Source data:
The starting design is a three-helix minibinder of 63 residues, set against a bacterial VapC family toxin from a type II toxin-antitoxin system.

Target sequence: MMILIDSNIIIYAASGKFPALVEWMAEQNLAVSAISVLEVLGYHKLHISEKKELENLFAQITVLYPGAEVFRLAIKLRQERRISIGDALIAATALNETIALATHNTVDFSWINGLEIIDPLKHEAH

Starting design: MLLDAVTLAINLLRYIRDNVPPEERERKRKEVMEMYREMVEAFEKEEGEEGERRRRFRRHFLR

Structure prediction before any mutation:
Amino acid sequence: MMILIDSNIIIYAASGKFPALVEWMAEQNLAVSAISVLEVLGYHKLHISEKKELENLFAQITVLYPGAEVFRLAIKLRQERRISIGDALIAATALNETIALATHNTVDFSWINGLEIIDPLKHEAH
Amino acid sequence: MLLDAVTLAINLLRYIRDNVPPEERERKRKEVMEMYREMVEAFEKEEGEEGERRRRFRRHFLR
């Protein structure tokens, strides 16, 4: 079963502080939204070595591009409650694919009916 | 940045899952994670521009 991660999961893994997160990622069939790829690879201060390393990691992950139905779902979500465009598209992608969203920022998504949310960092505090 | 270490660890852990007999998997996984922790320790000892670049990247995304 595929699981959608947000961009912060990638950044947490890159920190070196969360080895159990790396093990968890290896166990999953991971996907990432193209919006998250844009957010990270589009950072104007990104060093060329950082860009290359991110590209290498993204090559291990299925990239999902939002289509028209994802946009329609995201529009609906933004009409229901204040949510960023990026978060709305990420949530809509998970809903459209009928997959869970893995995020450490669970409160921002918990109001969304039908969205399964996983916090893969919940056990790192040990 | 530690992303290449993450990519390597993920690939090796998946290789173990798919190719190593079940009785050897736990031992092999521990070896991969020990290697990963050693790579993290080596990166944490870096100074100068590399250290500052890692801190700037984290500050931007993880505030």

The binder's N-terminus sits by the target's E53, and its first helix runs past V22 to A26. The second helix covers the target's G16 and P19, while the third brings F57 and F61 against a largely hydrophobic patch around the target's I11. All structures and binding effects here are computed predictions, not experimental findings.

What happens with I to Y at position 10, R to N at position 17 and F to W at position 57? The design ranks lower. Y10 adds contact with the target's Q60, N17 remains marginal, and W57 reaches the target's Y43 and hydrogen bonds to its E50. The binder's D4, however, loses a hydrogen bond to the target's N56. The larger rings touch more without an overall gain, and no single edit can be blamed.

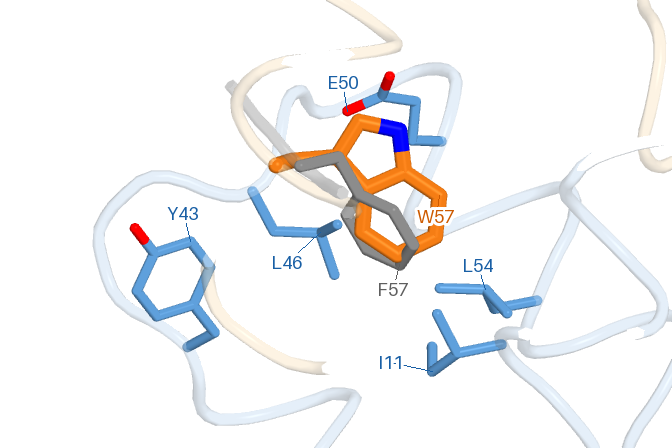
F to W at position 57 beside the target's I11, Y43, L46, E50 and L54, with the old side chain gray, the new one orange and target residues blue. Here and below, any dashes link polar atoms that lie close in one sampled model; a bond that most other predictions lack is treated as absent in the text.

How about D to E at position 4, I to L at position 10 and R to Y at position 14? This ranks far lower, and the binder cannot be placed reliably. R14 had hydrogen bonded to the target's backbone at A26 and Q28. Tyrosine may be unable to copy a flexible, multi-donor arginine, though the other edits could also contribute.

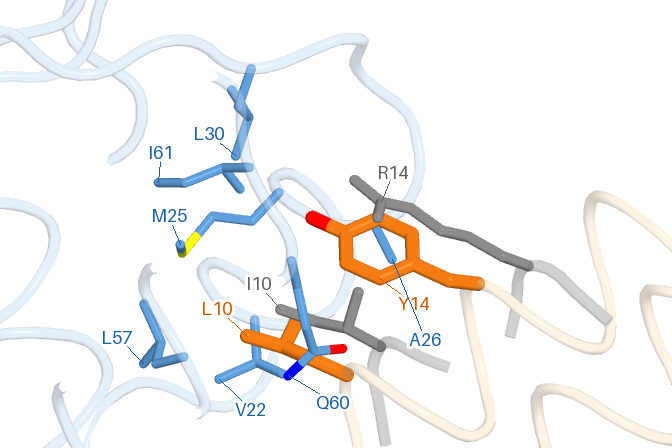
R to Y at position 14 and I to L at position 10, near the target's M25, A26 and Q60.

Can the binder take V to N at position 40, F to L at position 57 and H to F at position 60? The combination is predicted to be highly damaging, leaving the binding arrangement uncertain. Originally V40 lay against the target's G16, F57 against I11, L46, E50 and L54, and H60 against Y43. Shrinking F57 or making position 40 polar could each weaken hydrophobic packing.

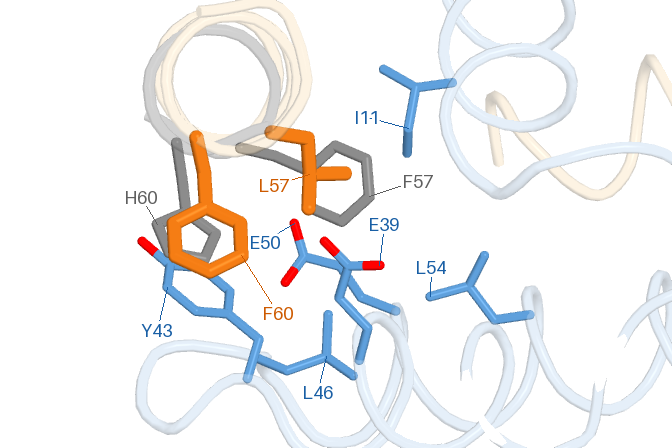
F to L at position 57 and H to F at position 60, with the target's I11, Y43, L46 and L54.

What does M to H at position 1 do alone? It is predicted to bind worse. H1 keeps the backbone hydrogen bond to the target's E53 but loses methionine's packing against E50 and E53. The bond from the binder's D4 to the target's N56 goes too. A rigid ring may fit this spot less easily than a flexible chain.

* **WORK INSTRUCTIONS**
Word for word, quote the lines above. Omit the pictures.

* **TASK RESPONSE**
The starting design is a three-helix minibinder of 63 residues, set against a bacterial VapC family toxin from a type II toxin-antitoxin system.

Target sequence: MMILIDSNIIIYAASGKFPALVEWMAEQNLAVSAISVLEVLGYHKLHISEKKELENLFAQITVLYPGAEVFRLAIKLRQERRISIGDALIAATALNETIALATHNTVDFSWINGLEIIDPLKHEAH

Starting design: MLLDAVTLAINLLRYIRDNVPPEERERKRKEVMEMYREMVEAFEKEEGEEGERRRRFRRHFLR

Structure prediction before any mutation:
Amino acid sequence: MMILIDSNIIIYAASGKFPALVEWMAEQNLAVSAISVLEVLGYHKLHISEKKELENLFAQITVLYPGAEVFRLAIKLRQERRISIGDALIAATALNETIALATHNTVDFSWINGLEIIDPLKHEAH
Amino acid sequence: MLLDAVTLAINLLRYIRDNVPPEERERKRKEVMEMYREMVEAFEKEEGEEGERRRRFRRHFLR
């Protein structure tokens, strides 16, 4: 079963502080939204070595591009409650694919009916 | 940045899952994670521009 991660999961893994997160990622069939790829690879201060390393990691992950139905779902979500465009598209992608969203920022998504949310960092505090 | 270490660890852990007999998997996984922790320790000892670049990247995304 595929699981959608947000961009912060990638950044947490890159920190070196969360080895159990790396093990968890290896166990999953991971996907990432193209919006998250844009957010990270589009950072104007990104060093060329950082860009290359991110590209290498993204090559291990299925990239999902939002289509028209994802946009329609995201529009609906933004009409229901204040949510960023990026978060709305990420949530809509998970809903459209009928997959869970893995995020450490669970409160921002918990109001969304039908969205399964996983916090893969919940056990790192040990 | 530690992303290449993450990519390597993920690939090796998946290789173990798919190719190593079940009785050897736990031992092999521990070896991969020990290697990963050693790579993290080596990166944490870096100074100068590399250290500052890692801190700037984290500050931007993880505030």

The binder's N-terminus sits by the target's E53, and its first helix runs past V22 to A26. The second helix covers the target's G16 and P19, while the third brings F57 and F61 against a largely hydrophobic patch around the target's I11. All structures and binding effects here are computed predictions, not experimental findings.

What happens with I to Y at position 10, R to N at position 17 and F to W at position 57? The design ranks lower. Y10 adds contact with the target's Q60, N17 remains marginal, and W57 reaches the target's Y43 and hydrogen bonds to its E50. The binder's D4, however, loses a hydrogen bond to the target's N56. The larger rings touch more without an overall gain, and no single edit can be blamed.

F to W at position 57 beside the target's I11, Y43, L46, E50 and L54, with the old side chain gray, the new one orange and target residues blue. Here and below, any dashes link polar atoms that lie close in one sampled model; a bond that most other predictions lack is treated as absent in the text.

How about D to E at position 4, I to L at position 10 and R to Y at position 14? This ranks far lower, and the binder cannot be placed reliably. R14 had hydrogen bonded to the target's backbone at A26 and Q28. Tyrosine may be unable to copy a flexible, multi-donor arginine, though the other edits could also contribute.

R to Y at position 14 and I to L at position 10, near the target's M25, A26 and Q60.

Can the binder take V to N at position 40, F to L at position 57 and H to F at position 60? The combination is predicted to be highly damaging, leaving the binding arrangement uncertain. Originally V40 lay against the target's G16, F57 against I11, L46, E50 and L54, and H60 against Y43. Shrinking F57 or making position 40 polar could each weaken hydrophobic packing.

F to L at position 57 and H to F at position 60, with the target's I11, Y43, L46 and L54.

What does M to H at position 1 do alone? It is predicted to bind worse. H1 keeps the backbone hydrogen bond to the target's E53 but loses methionine's packing against E50 and E53. The bond from the binder's D4 to the target's N56 goes too. A rigid ring may fit this spot less easily than a flexible chain.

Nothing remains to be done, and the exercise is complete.